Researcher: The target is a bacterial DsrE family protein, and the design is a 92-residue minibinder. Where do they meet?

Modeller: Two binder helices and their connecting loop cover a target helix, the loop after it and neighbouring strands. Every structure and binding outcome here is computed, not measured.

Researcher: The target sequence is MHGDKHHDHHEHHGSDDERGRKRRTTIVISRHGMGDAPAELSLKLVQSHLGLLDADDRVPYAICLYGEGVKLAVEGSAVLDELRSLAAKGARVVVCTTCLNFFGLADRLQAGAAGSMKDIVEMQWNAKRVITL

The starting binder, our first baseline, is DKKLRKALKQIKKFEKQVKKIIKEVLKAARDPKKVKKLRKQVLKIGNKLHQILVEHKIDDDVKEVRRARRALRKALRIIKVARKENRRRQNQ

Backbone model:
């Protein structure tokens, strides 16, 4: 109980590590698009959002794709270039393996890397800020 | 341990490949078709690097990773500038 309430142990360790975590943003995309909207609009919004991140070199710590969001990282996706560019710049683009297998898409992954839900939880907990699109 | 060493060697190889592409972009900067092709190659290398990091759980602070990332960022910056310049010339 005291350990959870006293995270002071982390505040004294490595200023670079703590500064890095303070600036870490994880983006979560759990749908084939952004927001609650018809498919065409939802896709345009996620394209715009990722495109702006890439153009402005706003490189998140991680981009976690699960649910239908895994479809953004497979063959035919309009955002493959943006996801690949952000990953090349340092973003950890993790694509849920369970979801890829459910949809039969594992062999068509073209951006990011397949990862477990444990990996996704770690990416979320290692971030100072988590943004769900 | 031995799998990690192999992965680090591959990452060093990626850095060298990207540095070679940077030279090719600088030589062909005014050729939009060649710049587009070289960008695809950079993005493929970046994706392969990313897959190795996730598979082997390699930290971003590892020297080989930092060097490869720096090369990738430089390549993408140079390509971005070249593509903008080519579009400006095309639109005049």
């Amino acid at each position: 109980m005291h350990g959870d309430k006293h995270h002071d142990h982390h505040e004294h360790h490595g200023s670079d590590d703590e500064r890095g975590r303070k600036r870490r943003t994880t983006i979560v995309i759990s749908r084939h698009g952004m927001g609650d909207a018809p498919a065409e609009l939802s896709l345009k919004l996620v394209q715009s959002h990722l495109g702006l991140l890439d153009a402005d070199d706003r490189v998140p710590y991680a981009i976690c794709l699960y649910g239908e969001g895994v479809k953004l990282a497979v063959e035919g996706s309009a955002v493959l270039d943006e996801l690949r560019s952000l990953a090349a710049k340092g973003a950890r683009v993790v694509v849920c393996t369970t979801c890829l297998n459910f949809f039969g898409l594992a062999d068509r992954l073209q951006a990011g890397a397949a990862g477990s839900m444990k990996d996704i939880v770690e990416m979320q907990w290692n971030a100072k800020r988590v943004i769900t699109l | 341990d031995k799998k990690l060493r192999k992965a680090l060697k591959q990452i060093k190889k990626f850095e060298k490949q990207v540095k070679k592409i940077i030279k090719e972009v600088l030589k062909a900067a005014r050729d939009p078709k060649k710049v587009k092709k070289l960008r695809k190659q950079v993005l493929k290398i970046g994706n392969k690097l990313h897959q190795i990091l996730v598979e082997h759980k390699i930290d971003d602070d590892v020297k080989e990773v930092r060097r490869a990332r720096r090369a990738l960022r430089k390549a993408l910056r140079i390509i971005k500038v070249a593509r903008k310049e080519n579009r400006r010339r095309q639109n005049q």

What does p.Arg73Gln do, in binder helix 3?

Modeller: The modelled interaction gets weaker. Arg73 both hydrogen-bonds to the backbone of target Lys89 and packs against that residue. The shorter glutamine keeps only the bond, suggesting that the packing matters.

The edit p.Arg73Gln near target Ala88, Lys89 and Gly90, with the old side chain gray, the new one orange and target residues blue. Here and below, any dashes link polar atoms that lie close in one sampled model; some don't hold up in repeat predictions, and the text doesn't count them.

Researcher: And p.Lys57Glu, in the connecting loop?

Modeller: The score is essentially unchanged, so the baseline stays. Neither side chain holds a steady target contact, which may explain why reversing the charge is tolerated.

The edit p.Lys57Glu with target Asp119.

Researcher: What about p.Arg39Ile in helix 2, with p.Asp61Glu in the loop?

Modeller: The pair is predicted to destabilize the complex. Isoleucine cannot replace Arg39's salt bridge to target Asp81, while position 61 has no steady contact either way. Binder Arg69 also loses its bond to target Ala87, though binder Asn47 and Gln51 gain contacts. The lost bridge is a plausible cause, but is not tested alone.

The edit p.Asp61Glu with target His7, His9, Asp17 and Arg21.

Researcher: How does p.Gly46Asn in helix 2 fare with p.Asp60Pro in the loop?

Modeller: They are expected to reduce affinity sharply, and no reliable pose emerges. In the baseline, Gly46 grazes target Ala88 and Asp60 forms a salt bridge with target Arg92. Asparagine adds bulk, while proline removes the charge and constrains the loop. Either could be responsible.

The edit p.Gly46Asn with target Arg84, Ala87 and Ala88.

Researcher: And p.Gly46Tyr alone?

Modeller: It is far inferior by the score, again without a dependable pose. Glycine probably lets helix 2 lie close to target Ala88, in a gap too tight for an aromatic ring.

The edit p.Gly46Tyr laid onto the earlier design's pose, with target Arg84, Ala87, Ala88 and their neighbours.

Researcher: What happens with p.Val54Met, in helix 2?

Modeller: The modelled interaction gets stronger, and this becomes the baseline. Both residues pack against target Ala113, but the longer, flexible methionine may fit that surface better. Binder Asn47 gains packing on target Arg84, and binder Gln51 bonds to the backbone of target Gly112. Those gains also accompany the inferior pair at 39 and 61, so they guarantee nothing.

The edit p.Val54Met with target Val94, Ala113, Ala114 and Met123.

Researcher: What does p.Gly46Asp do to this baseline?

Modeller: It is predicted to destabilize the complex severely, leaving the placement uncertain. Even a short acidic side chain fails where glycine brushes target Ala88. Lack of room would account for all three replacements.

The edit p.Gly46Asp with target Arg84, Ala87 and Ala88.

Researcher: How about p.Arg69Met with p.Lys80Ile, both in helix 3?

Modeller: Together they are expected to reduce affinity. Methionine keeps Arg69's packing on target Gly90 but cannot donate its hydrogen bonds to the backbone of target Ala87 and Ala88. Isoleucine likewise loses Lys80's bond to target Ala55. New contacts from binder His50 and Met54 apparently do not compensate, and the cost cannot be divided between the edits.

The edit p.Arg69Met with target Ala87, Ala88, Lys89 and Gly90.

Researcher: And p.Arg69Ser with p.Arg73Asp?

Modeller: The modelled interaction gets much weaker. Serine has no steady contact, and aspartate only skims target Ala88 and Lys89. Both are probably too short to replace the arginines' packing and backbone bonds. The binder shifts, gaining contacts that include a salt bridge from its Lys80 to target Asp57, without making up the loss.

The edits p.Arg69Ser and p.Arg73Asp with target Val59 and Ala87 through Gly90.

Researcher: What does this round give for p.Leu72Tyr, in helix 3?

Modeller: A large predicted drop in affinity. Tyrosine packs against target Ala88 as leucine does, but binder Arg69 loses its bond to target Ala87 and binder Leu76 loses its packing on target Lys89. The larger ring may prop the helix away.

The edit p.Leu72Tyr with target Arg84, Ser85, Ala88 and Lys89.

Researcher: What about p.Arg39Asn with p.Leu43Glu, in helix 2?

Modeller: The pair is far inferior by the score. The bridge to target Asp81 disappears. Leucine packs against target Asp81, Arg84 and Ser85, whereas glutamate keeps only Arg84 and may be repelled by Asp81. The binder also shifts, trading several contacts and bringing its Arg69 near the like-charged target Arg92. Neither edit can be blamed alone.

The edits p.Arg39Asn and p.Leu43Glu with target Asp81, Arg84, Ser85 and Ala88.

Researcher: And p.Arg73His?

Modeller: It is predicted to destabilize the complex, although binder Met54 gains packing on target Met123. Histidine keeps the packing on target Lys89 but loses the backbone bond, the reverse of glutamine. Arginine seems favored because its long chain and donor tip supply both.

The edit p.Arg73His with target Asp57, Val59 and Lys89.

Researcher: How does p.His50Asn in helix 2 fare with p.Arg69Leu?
^^^^
Task brief: Reproduce exactly the lines above from the line with "The edits p.Arg69Ser" to the line with "Researcher: What about p.Arg39Asn", including both, and add nothing.

Output for this exercise:
The edits p.Arg69Ser and p.Arg73Asp with target Val59 and Ala87 through Gly90.

Researcher: What does this round give for p.Leu72Tyr, in helix 3?

Modeller: A large predicted drop in affinity. Tyrosine packs against target Ala88 as leucine does, but binder Arg69 loses its bond to target Ala87 and binder Leu76 loses its packing on target Lys89. The larger ring may prop the helix away.

The edit p.Leu72Tyr with target Arg84, Ser85, Ala88 and Lys89.

Researcher: What about p.Arg39Asn with p.Leu43Glu, in helix 2?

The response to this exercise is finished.